I can remember David Grieg and Maypole grocery shops.We also had a local shop called Busseys where you could buy all stuff loose.Eg sugar,dried fruit ,biscuits,flour and most dried goods. It was all lined up in containers at the front of the counter.The local butcher used to deliver and my Mum used to pay at the end of the week.The greengrocer used to deliver as well.Nothing was prepacked and I used to love watching the grocer slice a bit of cheese off a big block with his cheesewire.
They used to sell these things called bathchaps,which were pigs cheeks that had been cooked and breadcrumbed.Milk used to come in big old pint bottles with a cardboard lid.And I used to go and get my Dad twenty Players Navy Cut cigarettes and nobody turned a hair at a child asking for ciggies.!
I also used to go to the Jug and Bottle and get beer from a barrel poured into a jug to take home ,whereupon my Dad would put the hot poker from the fire into the beer and then drink it. I never knew why he did this !
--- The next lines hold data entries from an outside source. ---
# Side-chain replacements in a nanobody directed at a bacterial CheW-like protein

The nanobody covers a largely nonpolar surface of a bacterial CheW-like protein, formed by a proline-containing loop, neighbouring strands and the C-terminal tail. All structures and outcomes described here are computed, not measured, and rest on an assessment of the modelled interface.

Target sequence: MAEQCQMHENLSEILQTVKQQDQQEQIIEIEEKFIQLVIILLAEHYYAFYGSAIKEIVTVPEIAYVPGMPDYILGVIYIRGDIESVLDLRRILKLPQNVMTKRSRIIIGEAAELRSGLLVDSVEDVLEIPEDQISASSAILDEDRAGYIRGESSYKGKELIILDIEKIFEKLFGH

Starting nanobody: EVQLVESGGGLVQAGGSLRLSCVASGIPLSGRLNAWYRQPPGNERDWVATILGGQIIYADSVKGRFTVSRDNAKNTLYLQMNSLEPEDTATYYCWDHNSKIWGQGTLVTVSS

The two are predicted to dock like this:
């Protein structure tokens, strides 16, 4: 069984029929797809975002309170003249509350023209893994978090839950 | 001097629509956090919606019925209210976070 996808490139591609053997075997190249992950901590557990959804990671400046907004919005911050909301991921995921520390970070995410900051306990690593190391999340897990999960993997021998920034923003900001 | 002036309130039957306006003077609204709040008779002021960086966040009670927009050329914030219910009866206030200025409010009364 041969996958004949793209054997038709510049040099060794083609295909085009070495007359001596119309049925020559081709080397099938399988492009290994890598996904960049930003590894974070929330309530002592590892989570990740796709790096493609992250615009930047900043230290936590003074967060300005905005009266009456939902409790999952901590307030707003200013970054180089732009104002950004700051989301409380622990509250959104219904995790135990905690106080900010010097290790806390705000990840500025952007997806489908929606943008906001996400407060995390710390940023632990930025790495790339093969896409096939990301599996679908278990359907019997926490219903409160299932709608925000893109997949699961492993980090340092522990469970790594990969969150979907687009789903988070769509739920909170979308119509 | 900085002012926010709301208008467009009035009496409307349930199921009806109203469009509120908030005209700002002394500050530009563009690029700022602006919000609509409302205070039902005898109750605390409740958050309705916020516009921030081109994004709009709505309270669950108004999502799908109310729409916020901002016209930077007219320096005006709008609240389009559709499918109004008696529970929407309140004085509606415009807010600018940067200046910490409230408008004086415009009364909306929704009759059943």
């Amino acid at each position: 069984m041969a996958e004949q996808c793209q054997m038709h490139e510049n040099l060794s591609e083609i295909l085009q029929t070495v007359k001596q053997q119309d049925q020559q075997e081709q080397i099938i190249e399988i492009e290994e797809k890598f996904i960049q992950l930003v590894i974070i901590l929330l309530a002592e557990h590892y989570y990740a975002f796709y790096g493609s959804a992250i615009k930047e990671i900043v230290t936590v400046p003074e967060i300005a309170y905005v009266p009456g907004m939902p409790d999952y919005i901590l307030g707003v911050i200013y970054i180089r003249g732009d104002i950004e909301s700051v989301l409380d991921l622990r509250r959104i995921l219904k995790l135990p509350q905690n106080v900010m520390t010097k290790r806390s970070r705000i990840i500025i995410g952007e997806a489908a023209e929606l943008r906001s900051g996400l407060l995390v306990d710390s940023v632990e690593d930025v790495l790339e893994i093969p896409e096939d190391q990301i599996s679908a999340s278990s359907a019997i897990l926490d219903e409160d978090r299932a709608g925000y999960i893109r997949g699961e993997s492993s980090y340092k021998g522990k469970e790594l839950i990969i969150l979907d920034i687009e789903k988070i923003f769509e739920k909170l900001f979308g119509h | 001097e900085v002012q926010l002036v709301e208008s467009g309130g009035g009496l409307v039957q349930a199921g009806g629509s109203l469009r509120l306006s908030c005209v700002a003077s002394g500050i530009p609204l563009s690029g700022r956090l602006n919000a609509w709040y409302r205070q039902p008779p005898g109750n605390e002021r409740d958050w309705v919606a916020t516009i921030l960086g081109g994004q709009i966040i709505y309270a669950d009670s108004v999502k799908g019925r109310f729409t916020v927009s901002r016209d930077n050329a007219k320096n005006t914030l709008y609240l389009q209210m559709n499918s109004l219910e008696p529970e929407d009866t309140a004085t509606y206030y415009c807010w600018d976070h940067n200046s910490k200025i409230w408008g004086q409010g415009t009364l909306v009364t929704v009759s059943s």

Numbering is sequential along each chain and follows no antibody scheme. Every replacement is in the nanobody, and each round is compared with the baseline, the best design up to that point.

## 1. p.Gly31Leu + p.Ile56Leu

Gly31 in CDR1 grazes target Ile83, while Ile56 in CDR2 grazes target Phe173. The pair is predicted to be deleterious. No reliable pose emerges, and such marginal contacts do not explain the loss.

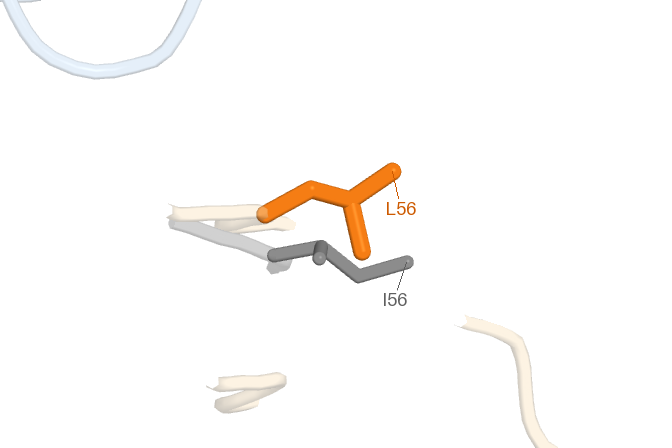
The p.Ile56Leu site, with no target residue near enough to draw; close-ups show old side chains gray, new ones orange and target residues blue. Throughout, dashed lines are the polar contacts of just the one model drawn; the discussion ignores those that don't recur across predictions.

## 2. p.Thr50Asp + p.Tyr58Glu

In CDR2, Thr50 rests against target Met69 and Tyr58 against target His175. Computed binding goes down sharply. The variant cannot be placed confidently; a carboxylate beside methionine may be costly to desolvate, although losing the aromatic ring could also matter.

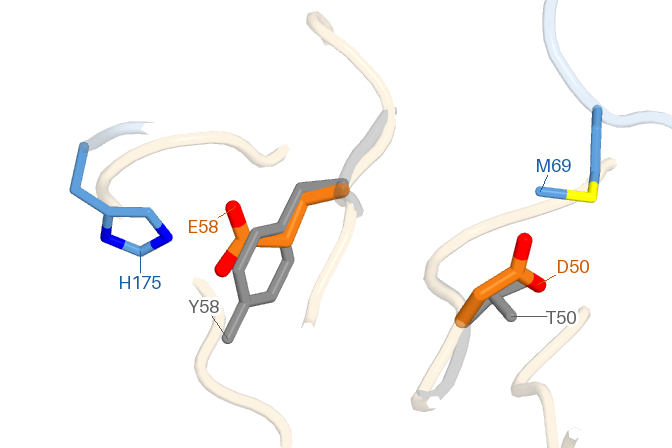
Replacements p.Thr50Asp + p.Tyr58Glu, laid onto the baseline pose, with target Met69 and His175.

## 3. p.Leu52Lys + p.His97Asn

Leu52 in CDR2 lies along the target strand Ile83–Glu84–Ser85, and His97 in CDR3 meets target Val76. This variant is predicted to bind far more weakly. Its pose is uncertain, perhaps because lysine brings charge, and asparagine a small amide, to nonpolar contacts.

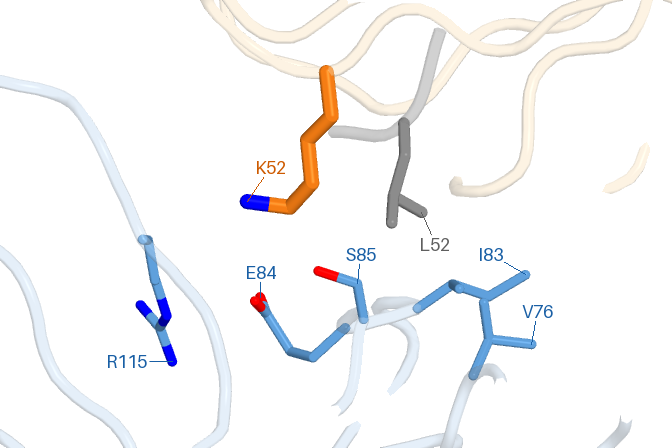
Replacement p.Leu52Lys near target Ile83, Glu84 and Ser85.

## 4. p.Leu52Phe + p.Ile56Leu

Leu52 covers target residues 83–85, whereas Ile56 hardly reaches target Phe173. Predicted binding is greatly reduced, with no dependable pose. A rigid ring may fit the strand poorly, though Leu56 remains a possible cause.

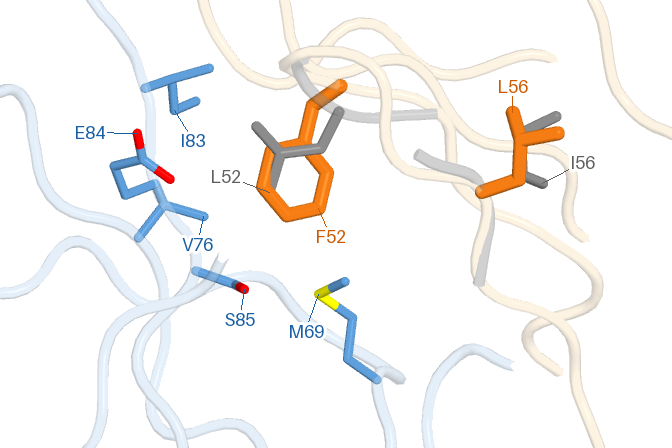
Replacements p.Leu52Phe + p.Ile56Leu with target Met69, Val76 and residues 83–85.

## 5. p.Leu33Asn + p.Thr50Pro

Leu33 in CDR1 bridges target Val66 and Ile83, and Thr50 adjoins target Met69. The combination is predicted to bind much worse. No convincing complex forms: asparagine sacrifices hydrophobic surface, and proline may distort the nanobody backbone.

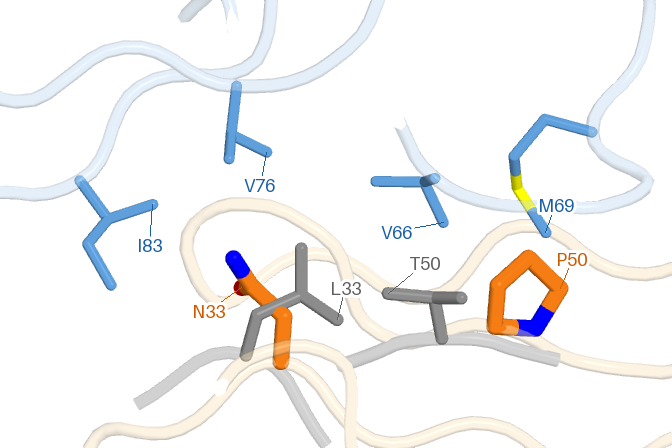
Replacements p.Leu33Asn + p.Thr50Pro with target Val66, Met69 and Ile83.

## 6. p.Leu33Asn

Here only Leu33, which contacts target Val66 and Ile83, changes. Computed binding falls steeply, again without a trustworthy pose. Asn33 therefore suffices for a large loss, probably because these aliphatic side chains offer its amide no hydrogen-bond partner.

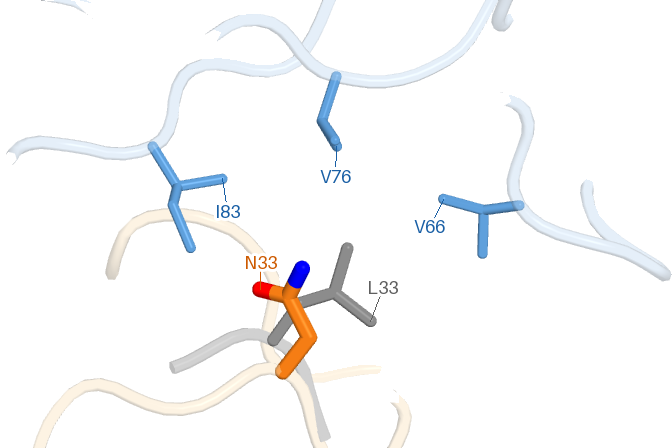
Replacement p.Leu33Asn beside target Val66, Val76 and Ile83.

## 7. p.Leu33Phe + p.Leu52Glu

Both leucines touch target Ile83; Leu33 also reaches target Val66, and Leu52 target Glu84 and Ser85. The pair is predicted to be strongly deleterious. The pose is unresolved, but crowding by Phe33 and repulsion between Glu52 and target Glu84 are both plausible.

shaney that seems to combine the British love of DIY with the British love of warm beer.

I remember helping my mother do the weekly shop at our local International Stores in Sawbridgeworth, Herts. One of my jobs was to collect the Green Shield Stamps they gave out and I'd spend ages sticking them in the books. Can't ever recall what we actually got with our savings; but mum did eventually become a cashier at the stores!